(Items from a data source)
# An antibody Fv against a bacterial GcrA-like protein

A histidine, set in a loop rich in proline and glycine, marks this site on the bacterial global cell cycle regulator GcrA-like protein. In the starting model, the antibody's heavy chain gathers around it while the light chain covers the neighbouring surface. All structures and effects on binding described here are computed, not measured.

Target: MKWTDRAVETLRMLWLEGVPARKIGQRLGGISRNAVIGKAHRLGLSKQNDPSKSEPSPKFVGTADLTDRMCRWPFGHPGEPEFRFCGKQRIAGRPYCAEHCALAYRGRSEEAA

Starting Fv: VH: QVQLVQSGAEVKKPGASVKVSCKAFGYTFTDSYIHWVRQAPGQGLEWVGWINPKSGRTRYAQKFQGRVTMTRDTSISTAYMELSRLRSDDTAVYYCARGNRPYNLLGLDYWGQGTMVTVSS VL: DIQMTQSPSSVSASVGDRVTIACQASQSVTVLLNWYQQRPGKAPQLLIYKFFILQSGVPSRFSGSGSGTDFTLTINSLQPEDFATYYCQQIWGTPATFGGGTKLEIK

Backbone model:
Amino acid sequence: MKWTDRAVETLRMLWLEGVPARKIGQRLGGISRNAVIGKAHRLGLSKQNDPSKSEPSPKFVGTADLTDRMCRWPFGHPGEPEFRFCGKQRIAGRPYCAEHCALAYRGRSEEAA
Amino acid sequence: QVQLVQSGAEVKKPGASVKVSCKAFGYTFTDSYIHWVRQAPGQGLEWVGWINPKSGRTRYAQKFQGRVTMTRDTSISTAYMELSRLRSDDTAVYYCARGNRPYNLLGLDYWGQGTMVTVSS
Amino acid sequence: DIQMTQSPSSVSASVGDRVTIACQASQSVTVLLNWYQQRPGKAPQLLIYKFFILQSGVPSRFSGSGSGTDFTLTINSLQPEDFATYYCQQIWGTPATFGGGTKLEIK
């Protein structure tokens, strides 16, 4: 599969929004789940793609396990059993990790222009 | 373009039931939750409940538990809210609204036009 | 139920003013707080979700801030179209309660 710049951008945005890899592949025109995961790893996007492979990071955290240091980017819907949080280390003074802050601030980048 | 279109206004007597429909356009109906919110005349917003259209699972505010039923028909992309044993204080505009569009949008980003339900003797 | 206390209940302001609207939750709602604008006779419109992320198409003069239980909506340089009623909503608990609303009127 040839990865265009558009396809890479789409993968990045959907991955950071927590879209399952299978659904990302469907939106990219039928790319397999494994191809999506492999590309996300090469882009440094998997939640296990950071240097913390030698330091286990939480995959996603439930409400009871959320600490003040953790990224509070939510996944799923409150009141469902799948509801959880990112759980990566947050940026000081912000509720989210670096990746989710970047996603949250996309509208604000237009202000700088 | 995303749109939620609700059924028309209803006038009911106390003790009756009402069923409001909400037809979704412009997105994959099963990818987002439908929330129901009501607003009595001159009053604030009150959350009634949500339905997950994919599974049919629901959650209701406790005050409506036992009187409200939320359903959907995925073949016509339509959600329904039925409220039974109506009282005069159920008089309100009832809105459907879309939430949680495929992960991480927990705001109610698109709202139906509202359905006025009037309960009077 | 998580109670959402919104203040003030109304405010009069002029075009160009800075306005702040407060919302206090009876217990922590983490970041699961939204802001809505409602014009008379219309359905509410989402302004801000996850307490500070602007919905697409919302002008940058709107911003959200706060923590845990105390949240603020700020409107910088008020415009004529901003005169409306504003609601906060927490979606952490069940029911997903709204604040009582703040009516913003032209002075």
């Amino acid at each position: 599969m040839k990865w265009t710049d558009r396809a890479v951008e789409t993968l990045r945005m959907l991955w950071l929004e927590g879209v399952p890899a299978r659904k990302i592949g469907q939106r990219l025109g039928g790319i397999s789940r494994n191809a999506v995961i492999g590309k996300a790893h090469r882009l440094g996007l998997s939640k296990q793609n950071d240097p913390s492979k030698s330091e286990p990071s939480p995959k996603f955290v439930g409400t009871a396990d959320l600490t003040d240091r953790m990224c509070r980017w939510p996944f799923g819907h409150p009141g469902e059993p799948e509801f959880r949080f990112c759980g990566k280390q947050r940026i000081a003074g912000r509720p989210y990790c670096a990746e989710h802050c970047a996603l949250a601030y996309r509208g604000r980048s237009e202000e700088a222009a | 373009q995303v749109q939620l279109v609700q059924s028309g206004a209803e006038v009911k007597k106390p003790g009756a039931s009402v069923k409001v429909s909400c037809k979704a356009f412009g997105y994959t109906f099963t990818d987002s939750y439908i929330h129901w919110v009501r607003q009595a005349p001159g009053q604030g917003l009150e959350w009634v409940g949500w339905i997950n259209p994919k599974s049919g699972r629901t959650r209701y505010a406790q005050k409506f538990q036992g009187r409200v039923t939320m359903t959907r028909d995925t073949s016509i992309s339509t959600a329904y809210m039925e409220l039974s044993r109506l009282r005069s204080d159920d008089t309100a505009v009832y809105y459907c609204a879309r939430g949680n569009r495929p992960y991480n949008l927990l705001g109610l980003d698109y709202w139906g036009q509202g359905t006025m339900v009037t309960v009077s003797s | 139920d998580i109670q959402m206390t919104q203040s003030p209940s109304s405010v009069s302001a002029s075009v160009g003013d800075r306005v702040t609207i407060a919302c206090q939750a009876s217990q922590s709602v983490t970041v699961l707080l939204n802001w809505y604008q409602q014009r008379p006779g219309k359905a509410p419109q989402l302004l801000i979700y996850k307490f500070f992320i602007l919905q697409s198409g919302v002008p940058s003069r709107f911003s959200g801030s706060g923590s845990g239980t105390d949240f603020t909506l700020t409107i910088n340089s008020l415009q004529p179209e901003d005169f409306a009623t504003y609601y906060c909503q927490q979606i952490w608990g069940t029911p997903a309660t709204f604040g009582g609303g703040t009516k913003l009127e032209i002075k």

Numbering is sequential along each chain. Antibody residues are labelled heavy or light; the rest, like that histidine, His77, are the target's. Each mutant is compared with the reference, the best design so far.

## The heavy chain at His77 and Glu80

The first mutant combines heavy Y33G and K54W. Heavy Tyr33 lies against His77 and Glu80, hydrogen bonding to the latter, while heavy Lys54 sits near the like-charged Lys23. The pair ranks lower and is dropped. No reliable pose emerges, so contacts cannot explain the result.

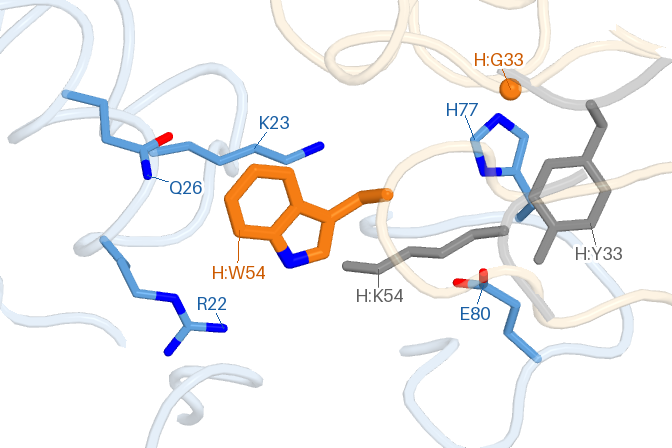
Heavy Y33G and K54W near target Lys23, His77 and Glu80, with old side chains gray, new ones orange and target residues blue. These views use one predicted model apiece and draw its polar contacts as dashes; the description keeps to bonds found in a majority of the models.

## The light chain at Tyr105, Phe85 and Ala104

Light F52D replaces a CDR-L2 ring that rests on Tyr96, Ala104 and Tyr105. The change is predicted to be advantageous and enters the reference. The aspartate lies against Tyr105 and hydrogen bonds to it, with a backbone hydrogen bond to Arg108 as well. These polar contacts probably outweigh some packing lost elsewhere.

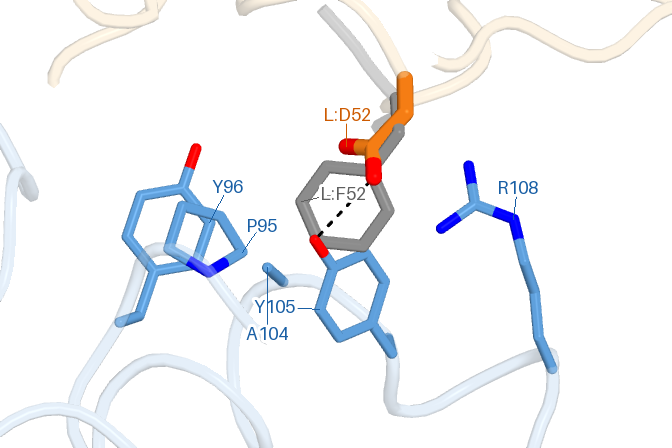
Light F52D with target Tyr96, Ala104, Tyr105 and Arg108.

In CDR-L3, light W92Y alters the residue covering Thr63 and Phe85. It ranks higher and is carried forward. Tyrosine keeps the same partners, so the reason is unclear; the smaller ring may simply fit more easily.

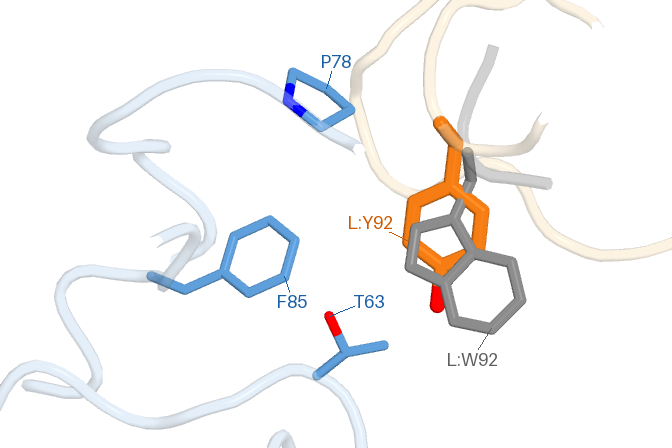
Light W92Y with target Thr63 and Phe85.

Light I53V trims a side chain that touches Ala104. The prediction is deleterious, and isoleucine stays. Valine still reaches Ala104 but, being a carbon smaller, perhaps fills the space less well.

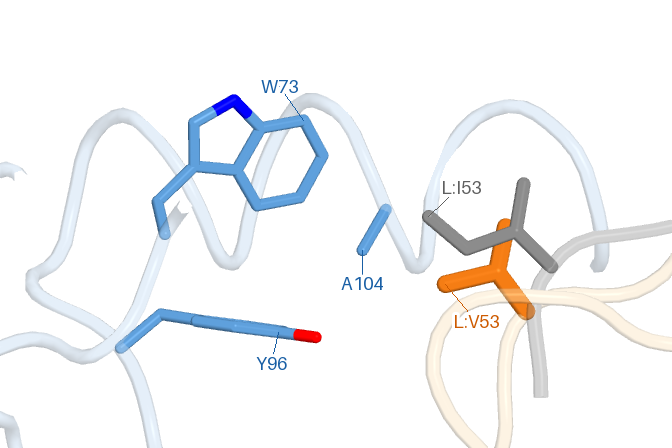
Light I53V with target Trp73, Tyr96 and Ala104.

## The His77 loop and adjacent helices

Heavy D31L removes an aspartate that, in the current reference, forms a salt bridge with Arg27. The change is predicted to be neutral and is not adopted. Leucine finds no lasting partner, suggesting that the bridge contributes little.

▸ About this task
Please, without any pictures, retype the records exactly as they appear.

▸ Completed exercise
# An antibody Fv against a bacterial GcrA-like protein

A histidine, set in a loop rich in proline and glycine, marks this site on the bacterial global cell cycle regulator GcrA-like protein. In the starting model, the antibody's heavy chain gathers around it while the light chain covers the neighbouring surface. All structures and effects on binding described here are computed, not measured.

Target: MKWTDRAVETLRMLWLEGVPARKIGQRLGGISRNAVIGKAHRLGLSKQNDPSKSEPSPKFVGTADLTDRMCRWPFGHPGEPEFRFCGKQRIAGRPYCAEHCALAYRGRSEEAA

Starting Fv: VH: QVQLVQSGAEVKKPGASVKVSCKAFGYTFTDSYIHWVRQAPGQGLEWVGWINPKSGRTRYAQKFQGRVTMTRDTSISTAYMELSRLRSDDTAVYYCARGNRPYNLLGLDYWGQGTMVTVSS VL: DIQMTQSPSSVSASVGDRVTIACQASQSVTVLLNWYQQRPGKAPQLLIYKFFILQSGVPSRFSGSGSGTDFTLTINSLQPEDFATYYCQQIWGTPATFGGGTKLEIK

Backbone model:
Amino acid sequence: MKWTDRAVETLRMLWLEGVPARKIGQRLGGISRNAVIGKAHRLGLSKQNDPSKSEPSPKFVGTADLTDRMCRWPFGHPGEPEFRFCGKQRIAGRPYCAEHCALAYRGRSEEAA
Amino acid sequence: QVQLVQSGAEVKKPGASVKVSCKAFGYTFTDSYIHWVRQAPGQGLEWVGWINPKSGRTRYAQKFQGRVTMTRDTSISTAYMELSRLRSDDTAVYYCARGNRPYNLLGLDYWGQGTMVTVSS
Amino acid sequence: DIQMTQSPSSVSASVGDRVTIACQASQSVTVLLNWYQQRPGKAPQLLIYKFFILQSGVPSRFSGSGSGTDFTLTINSLQPEDFATYYCQQIWGTPATFGGGTKLEIK
């Protein structure tokens, strides 16, 4: 599969929004789940793609396990059993990790222009 | 373009039931939750409940538990809210609204036009 | 139920003013707080979700801030179209309660 710049951008945005890899592949025109995961790893996007492979990071955290240091980017819907949080280390003074802050601030980048 | 279109206004007597429909356009109906919110005349917003259209699972505010039923028909992309044993204080505009569009949008980003339900003797 | 206390209940302001609207939750709602604008006779419109992320198409003069239980909506340089009623909503608990609303009127 040839990865265009558009396809890479789409993968990045959907991955950071927590879209399952299978659904990302469907939106990219039928790319397999494994191809999506492999590309996300090469882009440094998997939640296990950071240097913390030698330091286990939480995959996603439930409400009871959320600490003040953790990224509070939510996944799923409150009141469902799948509801959880990112759980990566947050940026000081912000509720989210670096990746989710970047996603949250996309509208604000237009202000700088 | 995303749109939620609700059924028309209803006038009911106390003790009756009402069923409001909400037809979704412009997105994959099963990818987002439908929330129901009501607003009595001159009053604030009150959350009634949500339905997950994919599974049919629901959650209701406790005050409506036992009187409200939320359903959907995925073949016509339509959600329904039925409220039974109506009282005069159920008089309100009832809105459907879309939430949680495929992960991480927990705001109610698109709202139906509202359905006025009037309960009077 | 998580109670959402919104203040003030109304405010009069002029075009160009800075306005702040407060919302206090009876217990922590983490970041699961939204802001809505409602014009008379219309359905509410989402302004801000996850307490500070602007919905697409919302002008940058709107911003959200706060923590845990105390949240603020700020409107910088008020415009004529901003005169409306504003609601906060927490979606952490069940029911997903709204604040009582703040009516913003032209002075």
């Amino acid at each position: 599969m040839k990865w265009t710049d558009r396809a890479v951008e789409t993968l990045r945005m959907l991955w950071l929004e927590g879209v399952p890899a299978r659904k990302i592949g469907q939106r990219l025109g039928g790319i397999s789940r494994n191809a999506v995961i492999g590309k996300a790893h090469r882009l440094g996007l998997s939640k296990q793609n950071d240097p913390s492979k030698s330091e286990p990071s939480p995959k996603f955290v439930g409400t009871a396990d959320l600490t003040d240091r953790m990224c509070r980017w939510p996944f799923g819907h409150p009141g469902e059993p799948e509801f959880r949080f990112c759980g990566k280390q947050r940026i000081a003074g912000r509720p989210y990790c670096a990746e989710h802050c970047a996603l949250a601030y996309r509208g604000r980048s237009e202000e700088a222009a | 373009q995303v749109q939620l279109v609700q059924s028309g206004a209803e006038v009911k007597k106390p003790g009756a039931s009402v069923k409001v429909s909400c037809k979704a356009f412009g997105y994959t109906f099963t990818d987002s939750y439908i929330h129901w919110v009501r607003q009595a005349p001159g009053q604030g917003l009150e959350w009634v409940g949500w339905i997950n259209p994919k599974s049919g699972r629901t959650r209701y505010a406790q005050k409506f538990q036992g009187r409200v039923t939320m359903t959907r028909d995925t073949s016509i992309s339509t959600a329904y809210m039925e409220l039974s044993r109506l009282r005069s204080d159920d008089t309100a505009v009832y809105y459907c609204a879309r939430g949680n569009r495929p992960y991480n949008l927990l705001g109610l980003d698109y709202w139906g036009q509202g359905t006025m339900v009037t309960v009077s003797s | 139920d998580i109670q959402m206390t919104q203040s003030p209940s109304s405010v009069s302001a002029s075009v160009g003013d800075r306005v702040t609207i407060a919302c206090q939750a009876s217990q922590s709602v983490t970041v699961l707080l939204n802001w809505y604008q409602q014009r008379p006779g219309k359905a509410p419109q989402l302004l801000i979700y996850k307490f500070f992320i602007l919905q697409s198409g919302v002008p940058s003069r709107f911003s959200g801030s706060g923590s845990g239980t105390d949240f603020t909506l700020t409107i910088n340089s008020l415009q004529p179209e901003d005169f409306a009623t504003y609601y906060c909503q927490q979606i952490w608990g069940t029911p997903a309660t709204f604040g009582g609303g703040t009516k913003l009127e032209i002075k």

Numbering is sequential along each chain. Antibody residues are labelled heavy or light; the rest, like that histidine, His77, are the target's. Each mutant is compared with the reference, the best design so far.

## The heavy chain at His77 and Glu80

The first mutant combines heavy Y33G and K54W. Heavy Tyr33 lies against His77 and Glu80, hydrogen bonding to the latter, while heavy Lys54 sits near the like-charged Lys23. The pair ranks lower and is dropped. No reliable pose emerges, so contacts cannot explain the result.

Heavy Y33G and K54W near target Lys23, His77 and Glu80, with old side chains gray, new ones orange and target residues blue. These views use one predicted model apiece and draw its polar contacts as dashes; the description keeps to bonds found in a majority of the models.

## The light chain at Tyr105, Phe85 and Ala104

Light F52D replaces a CDR-L2 ring that rests on Tyr96, Ala104 and Tyr105. The change is predicted to be advantageous and enters the reference. The aspartate lies against Tyr105 and hydrogen bonds to it, with a backbone hydrogen bond to Arg108 as well. These polar contacts probably outweigh some packing lost elsewhere.

Light F52D with target Tyr96, Ala104, Tyr105 and Arg108.

In CDR-L3, light W92Y alters the residue covering Thr63 and Phe85. It ranks higher and is carried forward. Tyrosine keeps the same partners, so the reason is unclear; the smaller ring may simply fit more easily.

Light W92Y with target Thr63 and Phe85.

Light I53V trims a side chain that touches Ala104. The prediction is deleterious, and isoleucine stays. Valine still reaches Ala104 but, being a carbon smaller, perhaps fills the space less well.

Light I53V with target Trp73, Tyr96 and Ala104.

## The His77 loop and adjacent helices

Heavy D31L removes an aspartate that, in the current reference, forms a salt bridge with Arg27. The change is predicted to be neutral and is not adopted. Leucine finds no lasting partner, suggesting that the bridge contributes little.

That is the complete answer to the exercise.